I Hadn't Understood

Diego de Silva gleefully serves up a book-length comic monologue in I Hadn't Understood. The self-deluded confession of Vincenzo Malinconico is the whole show, and what a show it is. Trying to understand what's really happening in his life, the 42-year-old Neapolitan lawyer comes up with a variety of theories that he tests one by one, so that every perception goes through a legalistic sifting of the facts--but one that's constantly bubbling with wit.

Vincenzo's wife has left him for an architect. His dream woman is eagerly pursuing him. He's been assigned to defend a mafioso suspected of butchering and disposing of murder victims in the back yard.

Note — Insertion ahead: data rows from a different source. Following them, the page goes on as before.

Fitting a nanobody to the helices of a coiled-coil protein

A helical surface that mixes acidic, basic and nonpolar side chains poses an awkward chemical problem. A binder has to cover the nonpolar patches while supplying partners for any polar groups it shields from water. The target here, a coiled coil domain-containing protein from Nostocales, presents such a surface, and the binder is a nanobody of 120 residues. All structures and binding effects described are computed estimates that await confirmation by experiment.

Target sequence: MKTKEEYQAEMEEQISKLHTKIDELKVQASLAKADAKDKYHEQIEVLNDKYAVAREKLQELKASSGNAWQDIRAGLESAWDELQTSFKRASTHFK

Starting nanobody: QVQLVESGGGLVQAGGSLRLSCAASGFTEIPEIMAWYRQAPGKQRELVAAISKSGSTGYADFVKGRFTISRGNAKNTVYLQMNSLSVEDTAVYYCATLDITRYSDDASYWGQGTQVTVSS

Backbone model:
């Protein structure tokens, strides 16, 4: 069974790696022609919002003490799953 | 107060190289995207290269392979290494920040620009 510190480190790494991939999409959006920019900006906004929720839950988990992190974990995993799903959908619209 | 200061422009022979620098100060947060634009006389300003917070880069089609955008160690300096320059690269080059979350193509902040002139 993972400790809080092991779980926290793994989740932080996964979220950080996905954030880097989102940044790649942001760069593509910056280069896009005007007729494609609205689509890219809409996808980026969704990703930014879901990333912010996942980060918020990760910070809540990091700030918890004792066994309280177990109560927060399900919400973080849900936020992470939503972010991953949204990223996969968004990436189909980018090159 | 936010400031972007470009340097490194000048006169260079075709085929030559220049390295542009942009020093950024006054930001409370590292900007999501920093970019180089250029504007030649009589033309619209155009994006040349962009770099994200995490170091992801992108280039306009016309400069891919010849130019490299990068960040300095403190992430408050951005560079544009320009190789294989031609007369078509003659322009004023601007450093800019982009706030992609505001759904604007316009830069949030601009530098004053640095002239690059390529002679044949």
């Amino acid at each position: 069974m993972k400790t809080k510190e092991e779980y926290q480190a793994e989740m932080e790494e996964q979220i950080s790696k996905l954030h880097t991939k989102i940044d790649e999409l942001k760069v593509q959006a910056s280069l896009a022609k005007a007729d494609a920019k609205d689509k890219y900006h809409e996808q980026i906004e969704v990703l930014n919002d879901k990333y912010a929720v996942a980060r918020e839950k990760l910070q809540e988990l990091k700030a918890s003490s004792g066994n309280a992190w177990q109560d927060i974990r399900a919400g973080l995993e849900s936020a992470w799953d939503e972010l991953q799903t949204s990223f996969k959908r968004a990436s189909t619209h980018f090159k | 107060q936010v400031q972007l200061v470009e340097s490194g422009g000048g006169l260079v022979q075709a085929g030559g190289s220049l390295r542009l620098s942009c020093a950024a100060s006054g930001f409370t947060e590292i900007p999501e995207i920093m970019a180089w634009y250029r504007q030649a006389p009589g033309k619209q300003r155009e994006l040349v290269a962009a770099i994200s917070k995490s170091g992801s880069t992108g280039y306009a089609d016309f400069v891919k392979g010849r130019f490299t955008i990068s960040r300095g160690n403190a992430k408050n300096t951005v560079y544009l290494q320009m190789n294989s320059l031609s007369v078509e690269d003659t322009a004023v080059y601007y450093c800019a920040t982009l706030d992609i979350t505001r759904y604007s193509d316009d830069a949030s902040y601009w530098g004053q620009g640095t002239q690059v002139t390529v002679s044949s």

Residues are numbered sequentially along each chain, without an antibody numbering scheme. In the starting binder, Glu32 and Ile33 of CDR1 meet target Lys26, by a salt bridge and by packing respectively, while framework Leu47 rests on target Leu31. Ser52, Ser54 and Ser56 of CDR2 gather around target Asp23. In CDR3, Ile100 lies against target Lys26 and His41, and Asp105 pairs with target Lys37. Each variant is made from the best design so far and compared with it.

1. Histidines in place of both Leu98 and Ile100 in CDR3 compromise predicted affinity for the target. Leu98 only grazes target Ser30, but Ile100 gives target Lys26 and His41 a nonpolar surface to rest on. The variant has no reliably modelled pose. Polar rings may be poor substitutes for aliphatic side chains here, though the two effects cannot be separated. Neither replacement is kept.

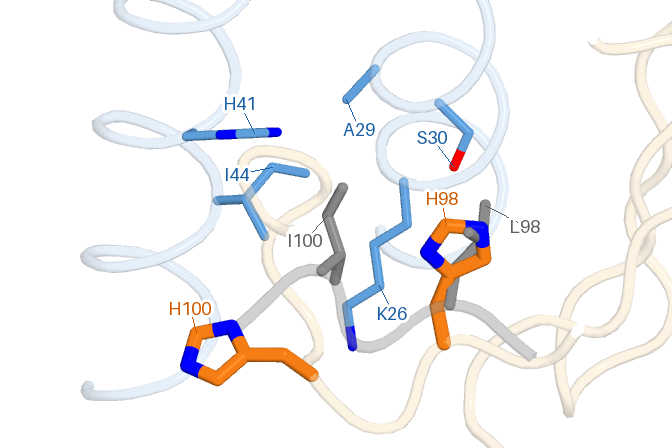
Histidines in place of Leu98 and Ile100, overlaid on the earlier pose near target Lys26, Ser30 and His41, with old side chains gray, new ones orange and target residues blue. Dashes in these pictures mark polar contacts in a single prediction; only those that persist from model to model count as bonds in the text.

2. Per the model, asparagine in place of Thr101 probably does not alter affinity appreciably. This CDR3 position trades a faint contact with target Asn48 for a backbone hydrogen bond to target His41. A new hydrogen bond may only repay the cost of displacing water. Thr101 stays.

Meanwhile, his 16-year-old son is so committed to studying teenage gangs and violence that he keeps getting beaten up. His daughter joins Vincenzo for meetings at Burger King. His longing for his wife, fears about his reckless son and fumbling conversations with his daughter combine to make Vincenzo a heartwarming, endearing bungler, countering the tightening web of personal and professional problems to build up suspense subtly.

Vincenzo's freewheeling narration is savagely witty, frequently wise; he's easily worked up, often irrational and constantly putting his foot in his mouth. As he gropes his way through life's detours, trying to be an honest lawyer and a good father while sorting out his romantic complications, he may seem like the classic stereotype of the testosterone-driven Italian male as an emotional volcano. But Diego de Silva takes the stereotype and brings it to uninhibited, unrestrained --and endearing--literary life. --Nick DiMartino, Nick's Picks, University Book Store, Seattle, Wash.